Она и хотела бы прекратить, но никак не могла удержать ни слез, катившихся из глаз, ни коротких горловых рыданий, которыми давилась. Стыдясь своего плача, она находила в нем и что-то вроде утешения. Ее охватывала все большая жалость к себе, ко всей своей жизни, к погубленной судьбе. И постепенно все болезненные моменты стали утрачивать в этой жалости резкие контуры и растопились в огромную безграничную скорбь. Она боялась только, что Анджей закричит на нее. Но он не отзывался больше, снова лег и прикрылся сеном. Плач понемногу стихал в ней, уступая место все большей усталости. Наконец она стащила с плеч рюкзак, поглубже зарылась в сено, подобрала под себя ноги и, прижав руки к кружевам, с влажными от слез щеками, заснула.

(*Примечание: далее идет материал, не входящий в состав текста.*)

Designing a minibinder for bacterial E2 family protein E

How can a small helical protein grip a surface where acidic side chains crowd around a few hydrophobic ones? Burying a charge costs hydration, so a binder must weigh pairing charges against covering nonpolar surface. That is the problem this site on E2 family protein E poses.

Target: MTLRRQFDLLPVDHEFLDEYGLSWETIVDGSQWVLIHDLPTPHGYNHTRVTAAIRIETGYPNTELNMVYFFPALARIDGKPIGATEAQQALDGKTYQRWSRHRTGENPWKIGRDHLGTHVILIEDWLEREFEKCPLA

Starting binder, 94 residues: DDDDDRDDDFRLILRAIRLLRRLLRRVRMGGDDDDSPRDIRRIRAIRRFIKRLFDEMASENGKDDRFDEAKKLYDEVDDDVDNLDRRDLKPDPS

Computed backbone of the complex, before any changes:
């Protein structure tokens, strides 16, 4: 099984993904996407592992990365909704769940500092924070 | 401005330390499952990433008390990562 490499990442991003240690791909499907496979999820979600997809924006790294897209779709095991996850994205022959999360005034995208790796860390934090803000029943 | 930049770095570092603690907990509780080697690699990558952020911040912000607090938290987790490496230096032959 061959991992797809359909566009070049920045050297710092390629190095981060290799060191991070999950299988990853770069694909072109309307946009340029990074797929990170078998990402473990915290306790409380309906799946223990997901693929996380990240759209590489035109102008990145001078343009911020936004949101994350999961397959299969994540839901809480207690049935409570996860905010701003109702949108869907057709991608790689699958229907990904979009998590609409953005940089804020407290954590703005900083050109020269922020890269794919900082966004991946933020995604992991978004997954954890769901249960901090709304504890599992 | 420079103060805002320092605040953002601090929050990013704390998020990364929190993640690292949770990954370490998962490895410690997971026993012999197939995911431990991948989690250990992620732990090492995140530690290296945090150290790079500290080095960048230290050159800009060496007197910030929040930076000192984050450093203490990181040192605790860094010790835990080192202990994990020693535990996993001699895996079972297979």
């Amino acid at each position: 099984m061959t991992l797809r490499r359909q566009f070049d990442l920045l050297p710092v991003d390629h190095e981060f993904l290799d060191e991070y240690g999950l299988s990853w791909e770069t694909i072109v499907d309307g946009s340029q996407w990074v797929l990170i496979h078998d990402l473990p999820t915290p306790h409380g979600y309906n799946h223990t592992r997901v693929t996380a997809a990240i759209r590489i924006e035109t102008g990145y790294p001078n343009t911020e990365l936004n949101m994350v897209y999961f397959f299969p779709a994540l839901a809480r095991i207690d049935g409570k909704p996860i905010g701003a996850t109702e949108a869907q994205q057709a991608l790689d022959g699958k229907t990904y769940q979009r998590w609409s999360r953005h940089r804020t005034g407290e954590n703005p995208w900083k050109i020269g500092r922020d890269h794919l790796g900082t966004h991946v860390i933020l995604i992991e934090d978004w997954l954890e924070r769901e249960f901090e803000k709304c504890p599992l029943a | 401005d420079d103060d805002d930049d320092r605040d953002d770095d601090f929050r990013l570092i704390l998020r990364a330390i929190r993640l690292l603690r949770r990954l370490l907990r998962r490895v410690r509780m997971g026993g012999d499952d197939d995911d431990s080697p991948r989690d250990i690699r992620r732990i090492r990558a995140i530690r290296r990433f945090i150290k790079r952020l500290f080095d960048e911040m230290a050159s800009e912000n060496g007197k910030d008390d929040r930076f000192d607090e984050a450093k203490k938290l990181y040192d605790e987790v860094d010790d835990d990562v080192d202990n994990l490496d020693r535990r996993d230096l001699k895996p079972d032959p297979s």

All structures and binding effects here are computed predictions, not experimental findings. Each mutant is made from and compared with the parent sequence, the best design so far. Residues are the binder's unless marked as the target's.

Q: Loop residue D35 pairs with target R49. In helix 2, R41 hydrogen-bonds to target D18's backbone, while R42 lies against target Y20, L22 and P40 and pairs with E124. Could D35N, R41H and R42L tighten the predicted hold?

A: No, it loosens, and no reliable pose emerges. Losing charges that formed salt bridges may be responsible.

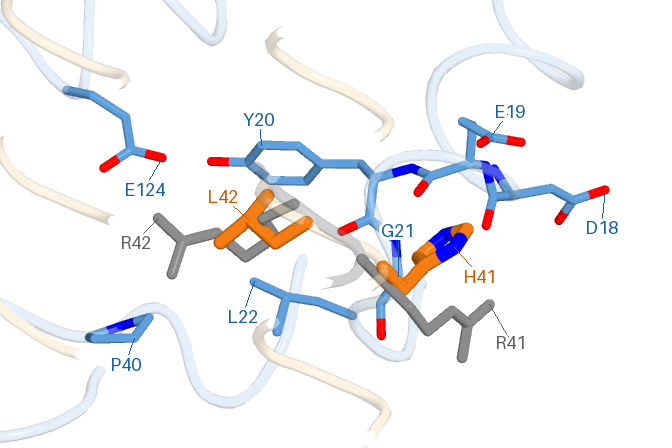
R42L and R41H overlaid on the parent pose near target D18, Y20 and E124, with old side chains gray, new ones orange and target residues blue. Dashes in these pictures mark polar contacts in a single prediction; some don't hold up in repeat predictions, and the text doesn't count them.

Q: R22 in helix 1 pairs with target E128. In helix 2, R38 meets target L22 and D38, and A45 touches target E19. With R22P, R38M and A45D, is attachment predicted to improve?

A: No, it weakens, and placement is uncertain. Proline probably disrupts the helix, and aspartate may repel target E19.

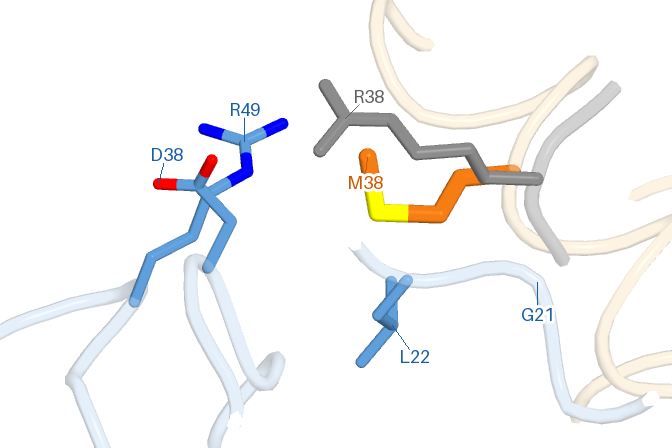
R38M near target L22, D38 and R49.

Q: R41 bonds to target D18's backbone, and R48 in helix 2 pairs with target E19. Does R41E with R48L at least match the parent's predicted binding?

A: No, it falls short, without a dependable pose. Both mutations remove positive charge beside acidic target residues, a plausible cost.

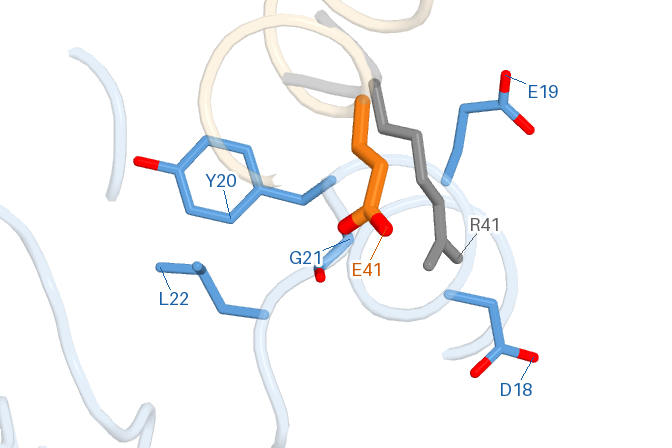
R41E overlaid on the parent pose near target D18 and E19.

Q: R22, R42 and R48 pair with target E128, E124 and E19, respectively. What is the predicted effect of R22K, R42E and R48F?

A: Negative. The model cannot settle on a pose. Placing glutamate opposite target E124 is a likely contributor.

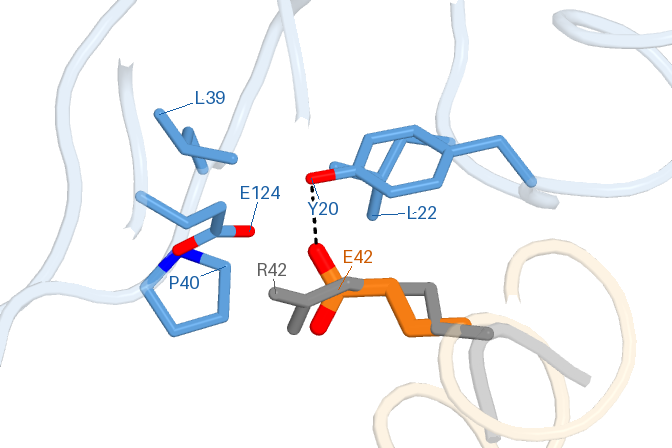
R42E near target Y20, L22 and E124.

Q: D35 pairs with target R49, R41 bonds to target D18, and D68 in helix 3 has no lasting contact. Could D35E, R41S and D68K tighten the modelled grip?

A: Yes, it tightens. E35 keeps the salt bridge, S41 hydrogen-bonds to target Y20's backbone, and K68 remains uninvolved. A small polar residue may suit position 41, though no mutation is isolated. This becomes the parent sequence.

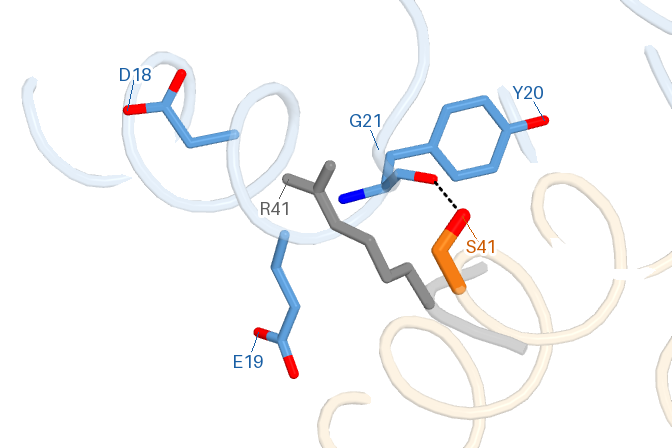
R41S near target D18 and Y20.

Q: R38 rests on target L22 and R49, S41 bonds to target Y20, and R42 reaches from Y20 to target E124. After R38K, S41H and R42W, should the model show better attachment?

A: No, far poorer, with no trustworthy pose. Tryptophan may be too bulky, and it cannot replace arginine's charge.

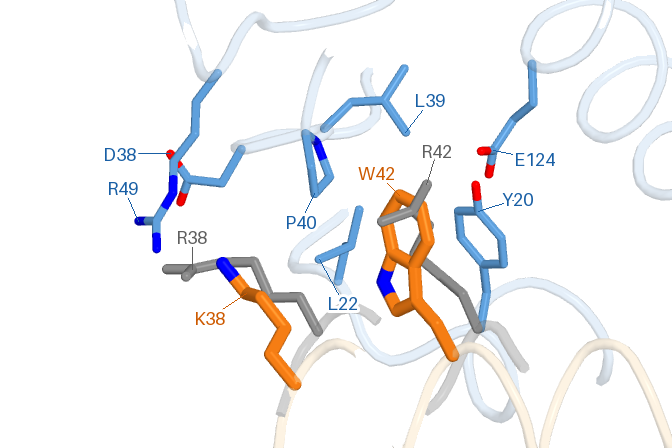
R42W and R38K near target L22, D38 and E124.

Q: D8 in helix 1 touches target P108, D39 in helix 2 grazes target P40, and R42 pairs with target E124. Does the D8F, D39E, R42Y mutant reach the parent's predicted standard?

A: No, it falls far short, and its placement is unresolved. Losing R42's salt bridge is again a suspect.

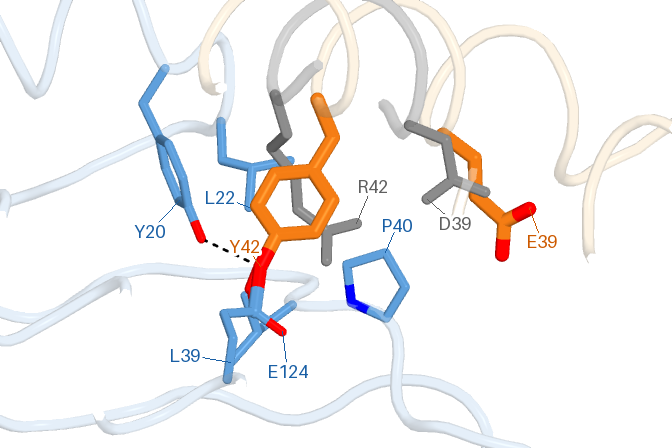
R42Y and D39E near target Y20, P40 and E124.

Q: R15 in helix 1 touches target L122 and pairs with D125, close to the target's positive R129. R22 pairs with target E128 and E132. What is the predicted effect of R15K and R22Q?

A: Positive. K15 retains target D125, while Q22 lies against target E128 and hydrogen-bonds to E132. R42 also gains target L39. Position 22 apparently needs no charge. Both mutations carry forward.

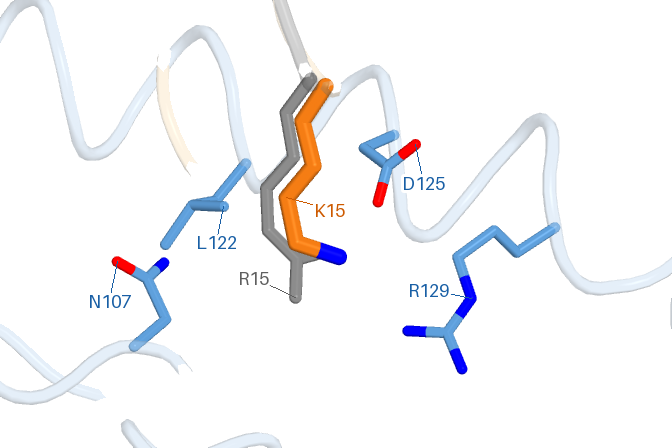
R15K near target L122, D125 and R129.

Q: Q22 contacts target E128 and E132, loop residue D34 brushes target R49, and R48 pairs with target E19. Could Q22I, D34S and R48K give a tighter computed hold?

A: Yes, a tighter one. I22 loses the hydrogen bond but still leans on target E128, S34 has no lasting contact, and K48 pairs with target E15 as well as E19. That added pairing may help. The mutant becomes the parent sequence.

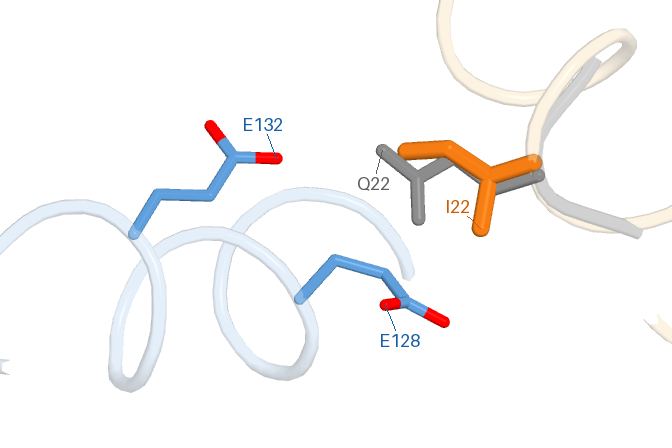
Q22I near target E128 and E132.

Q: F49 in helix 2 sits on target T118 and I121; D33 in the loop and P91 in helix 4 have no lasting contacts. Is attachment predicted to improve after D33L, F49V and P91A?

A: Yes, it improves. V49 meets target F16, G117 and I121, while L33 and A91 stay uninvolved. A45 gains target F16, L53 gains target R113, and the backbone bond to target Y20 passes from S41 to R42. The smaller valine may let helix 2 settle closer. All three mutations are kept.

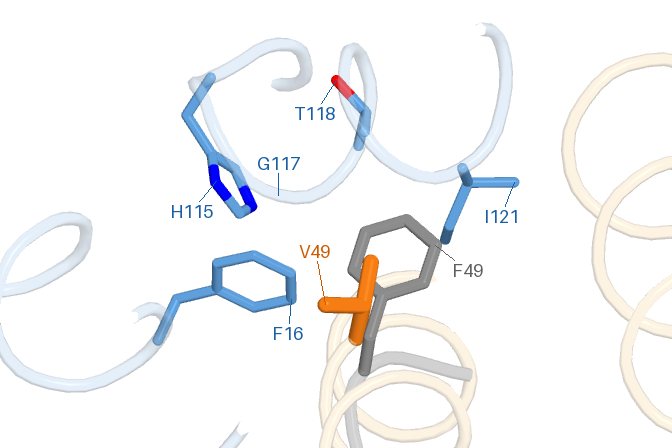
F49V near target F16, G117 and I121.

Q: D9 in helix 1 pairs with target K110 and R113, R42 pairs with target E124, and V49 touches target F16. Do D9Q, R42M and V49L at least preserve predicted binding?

Анджей очень долго лежал с открытыми глазами, вглядываясь в неизменно черный, мерцающий звездами клочок неба. Он потерял счет времени, предполагал только, что, должно быть, уже далеко за полночь. Наконец он стал впадать в тяжелое забытье, и уже как сквозь туман доносился до него грохот грузовиков, которые после большого перерыва снова стали двигаться по шоссе, как вдруг из этой оцепенелости и постепенного погружения во мрак вырвал его Зоськин голос: «Анджей, Анджей!»
И такой ужас звучал в приглушенном этом зове, что он тотчас пришел в себя и сел.
— Что случилось?
По чуть светлевшим во тьме очертаниям он догадался, что Зоська вскочила на ноги. В самом деле она стояла, так сильно дрожа при этом, что слышно было, как стучат у нее зубы.
— О боже! — только и выдавила она.
Видя, что ничего страшного не произошло, он решил обождать, пока она сама успокоится. Спустя какое-то время он снова спросил:
— Может, ты наконец скажешь, что случилось?
— Это было страшно, — начала она, уже немного очнувшись.
— Что такое?
— Мне снилось…
— Ах, сон!
— Постой, сон, но такого ужасного никогда еще в жизни не было, и будто все наяву происходило. О, боже! — У нее внезапно перехватило дыхание. — Мне снилось, что я вдруг проснулась, а тебя нет, все, как сейчас, только без тебя. Я вскочила и стала звать тебя и вдруг почувствовала, что сено ползет у меня из-под ног и я лечу в страшную пропасть. Падала я ужасно долго, пока не почувствовала боль, вот тут, — она прижала руки к груди, — это было так, будто острие какое-то вонзилось мне в самое сердце…
Когда она умолкла, Анджей снова улегся.
— Анджей! — шепнула она.
— Что?
— Если б ты знал, какое это было жуткое чувство…
— Представляю. Но поскольку, как сама видишь, ты не свалилась со стога, а стоишь, может, все же ляжешь и заснешь?
— Насмехаешься.
— Вовсе нет. Только предупреждаю, что завтра утром ты никуда не будешь годиться, а нас ждет дорога.
— Это верно, — задумалась она. — О боже, куда же мы так будем все идти да идти?
Поскольку Анджей не ответил, она постояла с минуту в надежде, что он отзовется хоть словом. Но, видя, что ничего не дождется, улеглась в прежней своей позе и быстро, незаметно для себя, уснула.
Зато Анджея сон совсем покинул. Напротив, он чувствовал в себе некую бодрящую трезвость, необычайную остроту видения, чуткость. И столь сильными были это внутреннее напряжение и готовность, вроде бы ни с чем конкретным не связанные, что минутами он испытывал страх. Он лежал без движения, заглядевшись во фрагмент звездного неба; тишины, какая стояла вокруг, не нарушал ни малейший шелест. По мере того как шло время, им овладевало спокойствие, но одновременно росла и его встревоженность этим спокойствием.